Stuck up people suck. Just because you're a size five does not make you better than me. Just because our sense of humors aren't the same doesn't mean you can make fun of me or discuss me behind my back. Just because you fall into the socially acceptable definition of "normal" and I don't doesn't make you better than me.
Narrow minded people suck, very much. I used to be one of them, and dear god am I glad that it eventually did pass. Just because people aren't the same as you does not mean they are any less valuable. I've met some very diverse people throughout my 23 years of living, and even though I may not like everything about them, I value them very much.
People who get onto other people about speaking like a sailor suck. Bitch, damn, Hell, and Fuck are just words; they don't mean anything unless directed at a certain person. No, the fact that I use them does not mean that I'm not educated; I achieved my associates degree, and did a damn good job. No, just because I use these words often doesn't mean I don't know when the appropriate time to use them is; I can use them at home, but something tells me that using them around the two and three year olds that I teach isn't such a good idea.

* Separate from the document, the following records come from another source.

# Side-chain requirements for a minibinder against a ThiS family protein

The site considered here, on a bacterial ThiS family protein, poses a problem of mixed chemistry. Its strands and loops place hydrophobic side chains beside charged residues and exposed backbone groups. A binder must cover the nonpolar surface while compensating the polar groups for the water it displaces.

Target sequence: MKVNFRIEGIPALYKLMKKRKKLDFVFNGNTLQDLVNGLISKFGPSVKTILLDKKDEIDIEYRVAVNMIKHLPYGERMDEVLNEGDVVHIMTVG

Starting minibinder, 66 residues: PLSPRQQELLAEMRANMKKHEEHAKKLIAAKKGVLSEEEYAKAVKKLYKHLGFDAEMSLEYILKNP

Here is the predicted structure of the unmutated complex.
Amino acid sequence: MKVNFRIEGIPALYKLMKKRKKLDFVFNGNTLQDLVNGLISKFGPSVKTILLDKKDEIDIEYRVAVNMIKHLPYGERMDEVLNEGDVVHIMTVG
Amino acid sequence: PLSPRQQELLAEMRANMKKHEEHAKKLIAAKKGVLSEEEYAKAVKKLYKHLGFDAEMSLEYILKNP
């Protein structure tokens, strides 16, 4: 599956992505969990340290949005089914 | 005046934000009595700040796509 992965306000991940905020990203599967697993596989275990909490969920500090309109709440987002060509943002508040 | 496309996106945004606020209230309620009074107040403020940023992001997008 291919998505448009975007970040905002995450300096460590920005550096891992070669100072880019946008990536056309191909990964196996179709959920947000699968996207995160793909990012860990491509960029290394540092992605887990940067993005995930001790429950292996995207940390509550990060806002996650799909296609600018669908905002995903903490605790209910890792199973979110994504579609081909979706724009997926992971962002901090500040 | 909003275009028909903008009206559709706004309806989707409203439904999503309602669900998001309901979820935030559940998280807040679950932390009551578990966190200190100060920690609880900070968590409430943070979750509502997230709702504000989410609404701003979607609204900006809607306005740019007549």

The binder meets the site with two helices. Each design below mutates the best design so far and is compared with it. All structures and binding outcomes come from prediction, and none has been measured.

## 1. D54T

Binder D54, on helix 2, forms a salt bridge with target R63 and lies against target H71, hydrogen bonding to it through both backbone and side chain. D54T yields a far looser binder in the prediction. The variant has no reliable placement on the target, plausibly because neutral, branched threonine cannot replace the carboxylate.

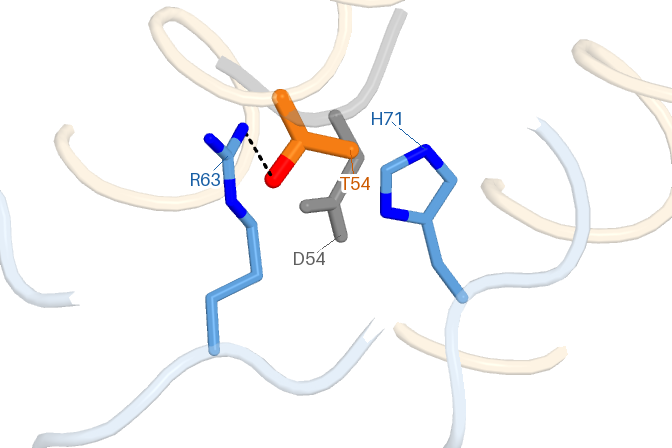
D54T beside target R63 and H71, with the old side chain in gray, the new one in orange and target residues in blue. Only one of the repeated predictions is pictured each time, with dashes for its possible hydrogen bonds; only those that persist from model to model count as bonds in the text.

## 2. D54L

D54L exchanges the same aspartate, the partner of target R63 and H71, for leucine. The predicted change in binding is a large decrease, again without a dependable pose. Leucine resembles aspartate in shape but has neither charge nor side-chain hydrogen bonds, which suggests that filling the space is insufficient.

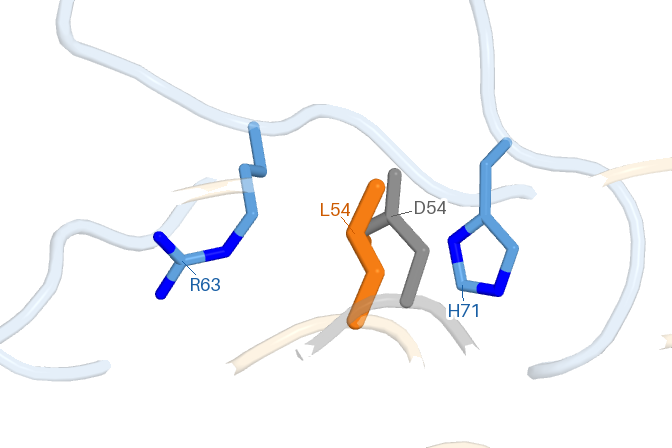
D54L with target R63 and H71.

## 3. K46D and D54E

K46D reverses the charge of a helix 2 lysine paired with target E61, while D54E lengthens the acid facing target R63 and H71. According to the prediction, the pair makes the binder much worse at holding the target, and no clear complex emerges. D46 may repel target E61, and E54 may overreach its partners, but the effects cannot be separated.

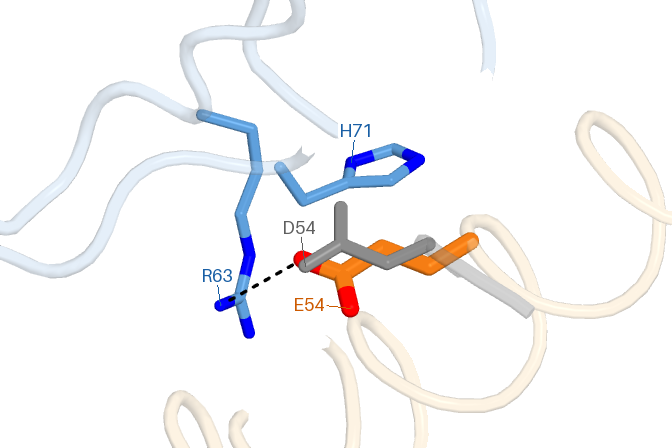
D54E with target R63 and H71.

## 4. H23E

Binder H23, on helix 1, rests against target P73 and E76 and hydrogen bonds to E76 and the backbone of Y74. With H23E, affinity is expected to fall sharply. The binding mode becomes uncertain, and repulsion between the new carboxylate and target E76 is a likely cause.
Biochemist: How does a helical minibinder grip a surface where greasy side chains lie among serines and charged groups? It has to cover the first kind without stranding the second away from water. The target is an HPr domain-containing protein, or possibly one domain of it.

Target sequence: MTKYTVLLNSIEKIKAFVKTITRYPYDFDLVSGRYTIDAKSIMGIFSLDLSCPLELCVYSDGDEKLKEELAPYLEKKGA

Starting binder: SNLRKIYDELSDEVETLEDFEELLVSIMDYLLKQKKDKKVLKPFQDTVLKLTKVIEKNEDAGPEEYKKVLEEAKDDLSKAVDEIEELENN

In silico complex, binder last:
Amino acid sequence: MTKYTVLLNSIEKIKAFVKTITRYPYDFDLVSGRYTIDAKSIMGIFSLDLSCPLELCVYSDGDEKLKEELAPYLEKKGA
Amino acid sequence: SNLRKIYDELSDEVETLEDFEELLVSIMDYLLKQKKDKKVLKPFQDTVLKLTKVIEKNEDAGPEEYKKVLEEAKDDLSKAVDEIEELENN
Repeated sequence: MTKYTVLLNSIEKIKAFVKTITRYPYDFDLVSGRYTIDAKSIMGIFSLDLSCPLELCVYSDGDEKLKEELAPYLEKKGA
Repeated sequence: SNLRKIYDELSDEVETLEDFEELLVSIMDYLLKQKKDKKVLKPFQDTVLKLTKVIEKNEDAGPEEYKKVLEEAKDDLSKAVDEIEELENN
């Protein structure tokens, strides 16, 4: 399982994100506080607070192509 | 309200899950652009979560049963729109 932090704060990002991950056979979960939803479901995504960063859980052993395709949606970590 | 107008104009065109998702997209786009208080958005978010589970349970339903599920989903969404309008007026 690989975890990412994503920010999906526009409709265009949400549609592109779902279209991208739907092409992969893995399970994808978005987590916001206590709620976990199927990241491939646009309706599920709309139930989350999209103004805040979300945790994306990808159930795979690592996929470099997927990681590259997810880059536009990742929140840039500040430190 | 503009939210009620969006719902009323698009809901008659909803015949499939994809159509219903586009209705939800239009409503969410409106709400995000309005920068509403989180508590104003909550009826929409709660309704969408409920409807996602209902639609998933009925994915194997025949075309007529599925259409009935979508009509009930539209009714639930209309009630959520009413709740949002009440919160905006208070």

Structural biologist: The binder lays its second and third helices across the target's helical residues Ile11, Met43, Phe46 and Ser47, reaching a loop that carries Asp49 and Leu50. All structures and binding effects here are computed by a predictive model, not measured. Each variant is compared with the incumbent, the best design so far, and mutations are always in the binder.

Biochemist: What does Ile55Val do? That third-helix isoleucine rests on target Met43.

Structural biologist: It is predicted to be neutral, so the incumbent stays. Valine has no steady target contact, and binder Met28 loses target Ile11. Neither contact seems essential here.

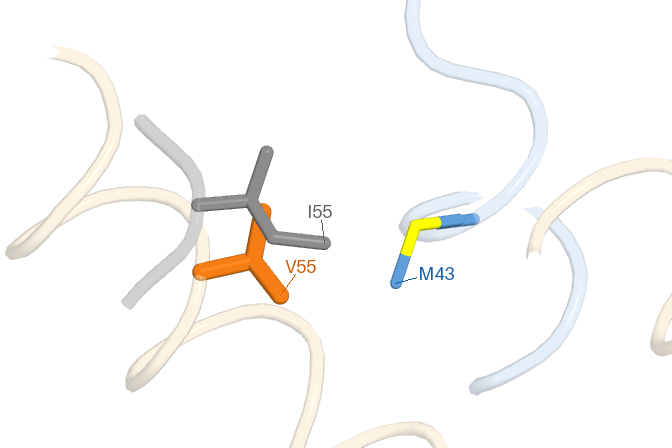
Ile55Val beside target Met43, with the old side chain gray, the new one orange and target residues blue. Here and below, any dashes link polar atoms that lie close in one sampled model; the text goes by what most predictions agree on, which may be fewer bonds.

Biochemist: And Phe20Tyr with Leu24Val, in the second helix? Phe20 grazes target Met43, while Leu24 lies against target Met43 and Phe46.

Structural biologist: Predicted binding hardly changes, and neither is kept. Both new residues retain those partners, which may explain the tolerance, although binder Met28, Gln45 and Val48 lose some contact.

People who think that homosexuals within the United States shouldn't be allowed to marry suck. The constitution says that everyone should have equal rights; not everyone "but those damn gay people!" You will often hear these people say "The Bible says that homosexuality is a sin!' or "The Bible says 'Adam and Eve,' not 'Adam and Steve'!" One, your argument is automatically invalid because the constitution calls for a separation of church (any religion) and state. Two, nowhere in the Bible does God himself ever say that homosexuality is a sin. He does say in Leviticus for man not to lie with another man, yes, but where in it does it say for women not to have sex with women, or members of the same gender not to love each other? Nowhere. God is loves the homosexuals too. Get over it. Paul may say that it's not okay, but does his opinion really matter when compared to God's? Think about it.

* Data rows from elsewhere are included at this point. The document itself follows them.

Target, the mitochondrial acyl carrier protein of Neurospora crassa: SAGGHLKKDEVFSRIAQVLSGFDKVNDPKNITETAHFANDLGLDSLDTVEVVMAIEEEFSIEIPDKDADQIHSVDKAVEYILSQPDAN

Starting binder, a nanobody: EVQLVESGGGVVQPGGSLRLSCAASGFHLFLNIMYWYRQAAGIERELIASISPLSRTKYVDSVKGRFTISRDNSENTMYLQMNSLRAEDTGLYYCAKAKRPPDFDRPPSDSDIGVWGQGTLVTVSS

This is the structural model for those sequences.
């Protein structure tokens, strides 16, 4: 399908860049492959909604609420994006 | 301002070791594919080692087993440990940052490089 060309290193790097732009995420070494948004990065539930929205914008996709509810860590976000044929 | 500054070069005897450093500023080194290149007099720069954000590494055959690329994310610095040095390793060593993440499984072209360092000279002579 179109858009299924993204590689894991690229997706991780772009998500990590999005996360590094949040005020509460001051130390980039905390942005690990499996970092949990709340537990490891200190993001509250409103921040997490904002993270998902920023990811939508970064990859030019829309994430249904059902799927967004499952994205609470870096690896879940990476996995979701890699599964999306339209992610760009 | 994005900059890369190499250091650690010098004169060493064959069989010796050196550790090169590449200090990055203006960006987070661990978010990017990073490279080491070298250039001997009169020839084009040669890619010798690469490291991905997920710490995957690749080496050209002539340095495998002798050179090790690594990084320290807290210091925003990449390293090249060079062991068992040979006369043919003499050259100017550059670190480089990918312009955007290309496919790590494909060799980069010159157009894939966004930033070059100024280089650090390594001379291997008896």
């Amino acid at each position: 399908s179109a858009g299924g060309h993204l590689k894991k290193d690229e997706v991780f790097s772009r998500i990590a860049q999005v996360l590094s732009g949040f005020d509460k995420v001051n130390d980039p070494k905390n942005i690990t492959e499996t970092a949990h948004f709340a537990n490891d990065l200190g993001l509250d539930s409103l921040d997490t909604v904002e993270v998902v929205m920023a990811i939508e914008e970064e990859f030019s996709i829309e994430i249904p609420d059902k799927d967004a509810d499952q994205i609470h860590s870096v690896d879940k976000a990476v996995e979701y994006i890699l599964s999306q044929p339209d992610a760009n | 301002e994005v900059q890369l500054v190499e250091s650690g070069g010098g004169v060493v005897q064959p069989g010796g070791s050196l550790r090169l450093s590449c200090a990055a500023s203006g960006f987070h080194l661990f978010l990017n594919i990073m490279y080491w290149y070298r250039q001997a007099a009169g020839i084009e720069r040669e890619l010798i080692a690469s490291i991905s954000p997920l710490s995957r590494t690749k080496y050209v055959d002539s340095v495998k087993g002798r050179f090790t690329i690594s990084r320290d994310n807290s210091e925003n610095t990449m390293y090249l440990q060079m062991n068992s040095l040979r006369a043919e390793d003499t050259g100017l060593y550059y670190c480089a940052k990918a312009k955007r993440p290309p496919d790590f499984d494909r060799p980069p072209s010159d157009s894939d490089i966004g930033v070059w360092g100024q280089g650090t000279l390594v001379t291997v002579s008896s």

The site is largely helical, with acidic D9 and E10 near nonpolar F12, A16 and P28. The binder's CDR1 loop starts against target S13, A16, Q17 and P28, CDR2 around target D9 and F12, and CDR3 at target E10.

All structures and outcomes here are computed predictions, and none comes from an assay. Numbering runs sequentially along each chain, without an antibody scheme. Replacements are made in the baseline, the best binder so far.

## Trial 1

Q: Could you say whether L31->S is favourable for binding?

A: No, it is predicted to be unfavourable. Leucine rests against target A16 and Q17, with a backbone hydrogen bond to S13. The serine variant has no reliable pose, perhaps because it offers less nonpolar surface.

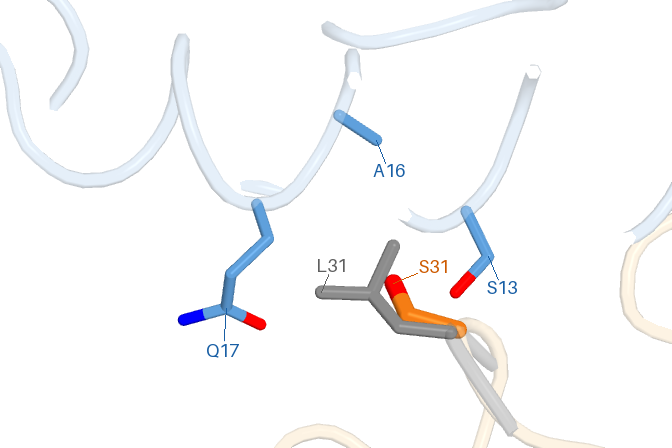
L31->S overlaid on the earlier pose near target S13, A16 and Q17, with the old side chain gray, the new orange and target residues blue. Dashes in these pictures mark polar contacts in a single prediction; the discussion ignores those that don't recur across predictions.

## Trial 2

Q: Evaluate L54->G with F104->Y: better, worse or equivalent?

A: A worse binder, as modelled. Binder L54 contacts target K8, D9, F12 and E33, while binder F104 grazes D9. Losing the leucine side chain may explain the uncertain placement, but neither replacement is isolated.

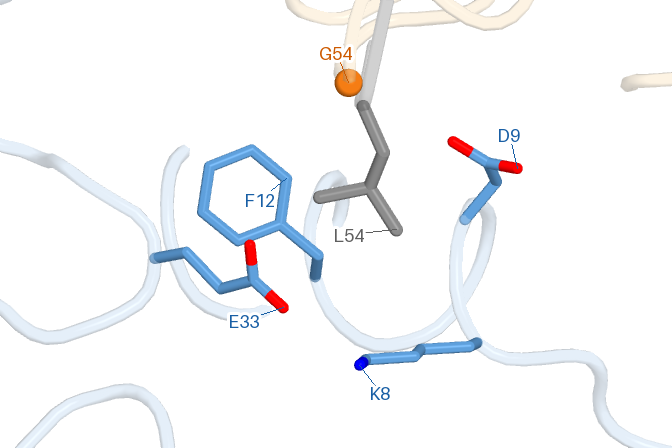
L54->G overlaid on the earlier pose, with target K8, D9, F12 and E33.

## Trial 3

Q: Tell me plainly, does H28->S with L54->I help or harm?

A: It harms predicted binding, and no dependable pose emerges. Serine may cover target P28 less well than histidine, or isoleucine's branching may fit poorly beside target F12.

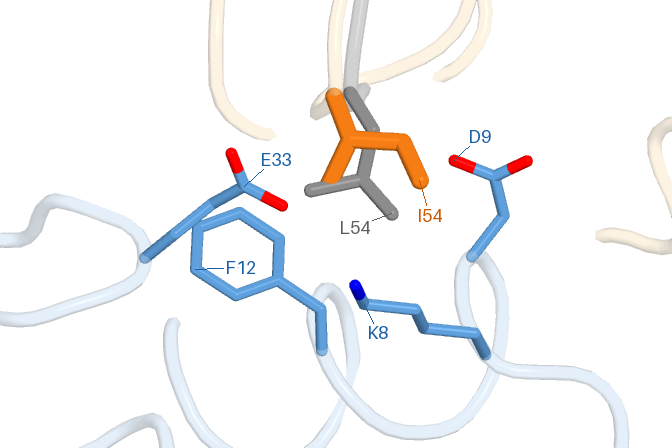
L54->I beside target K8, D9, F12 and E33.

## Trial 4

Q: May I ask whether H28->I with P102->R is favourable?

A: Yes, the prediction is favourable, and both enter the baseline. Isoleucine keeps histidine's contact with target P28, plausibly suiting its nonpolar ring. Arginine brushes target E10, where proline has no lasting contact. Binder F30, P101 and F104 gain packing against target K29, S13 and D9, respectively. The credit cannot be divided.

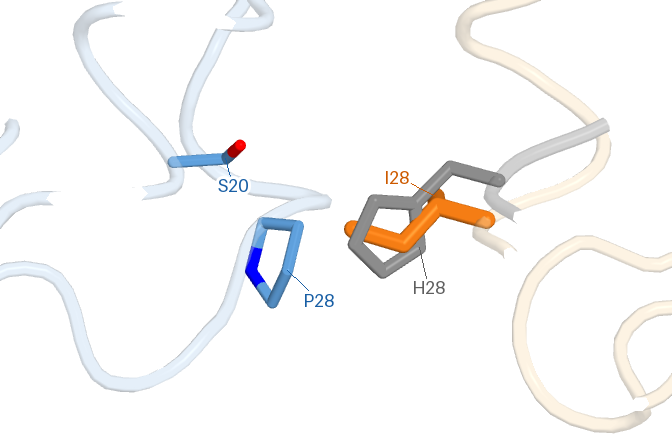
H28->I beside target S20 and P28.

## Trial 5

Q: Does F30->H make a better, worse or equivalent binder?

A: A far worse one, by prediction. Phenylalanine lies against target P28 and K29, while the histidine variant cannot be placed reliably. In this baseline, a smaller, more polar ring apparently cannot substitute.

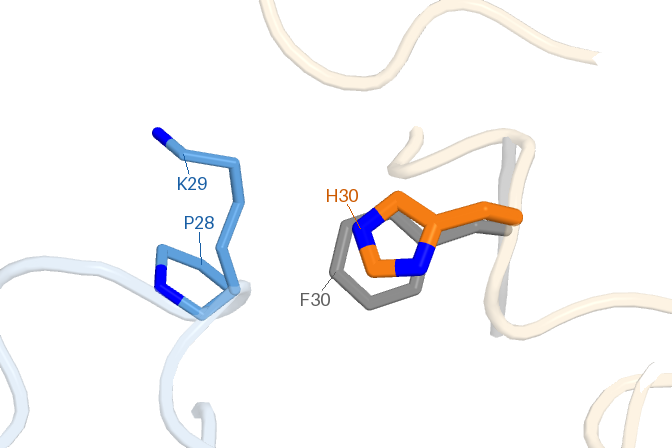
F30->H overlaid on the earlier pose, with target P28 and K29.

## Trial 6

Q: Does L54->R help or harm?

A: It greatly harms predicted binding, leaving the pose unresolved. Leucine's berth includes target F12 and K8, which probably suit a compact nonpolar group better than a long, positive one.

People who let their religious views turn them into negative people and extremists suck. No, you shouldn't go murder massive amounts of people to show them that God loves them, or to get them to convert OR DIE! No, you shouldn't blow yourselves and countless others up because you think that your god will love you forever and ever and you'll be rewarded handsomely in the afterlife. No, I am not going to Hell just because I don't believe that your god is the supreme god, or because I don't believe that this Jesus fellow was the actual Messiah. No, I don't want you to pray for me, because after experiencing Christianity and Judaism, I'm just done with this thing that is "religion." No, I don't think that the concept of being saved by grace makes sense. No, your New Testament does not make any sense when lined up with the Old Testament. No, the Old Testament was not abolished, ever, by God himself within scripture.
People who can't think for themselves absolutely and 100% do suck. I used to be the lead person in this little band of people; I never questioned anything for awhile there. Don't be a piece of livestock! Question everything. Question your government, your college professors, your religious beliefs, people of authority (to some degree), and, most importantly, your parents. Don't just sit there and take the information they're giving you without evaluating it and seeing if it sits well with you. If it does, great, apply it. If it doesn't, great, throw it out.
If you're a person who has raped, murdered, or stolen from someone, you suck times infinity. If you're a person who uses people and takes advantage of their kindness, well, fuck you, and stop sucking so damn much.
The world would be better with much more selfless and straight forward people. In my perfect world, everyone would be like that, and dating would consist of "hey, I like you, let's see each other often" instead of "let's play the dating game; you're losing!"
I guess I'll end this entry here.
Gah I'm tired of people sucking so much.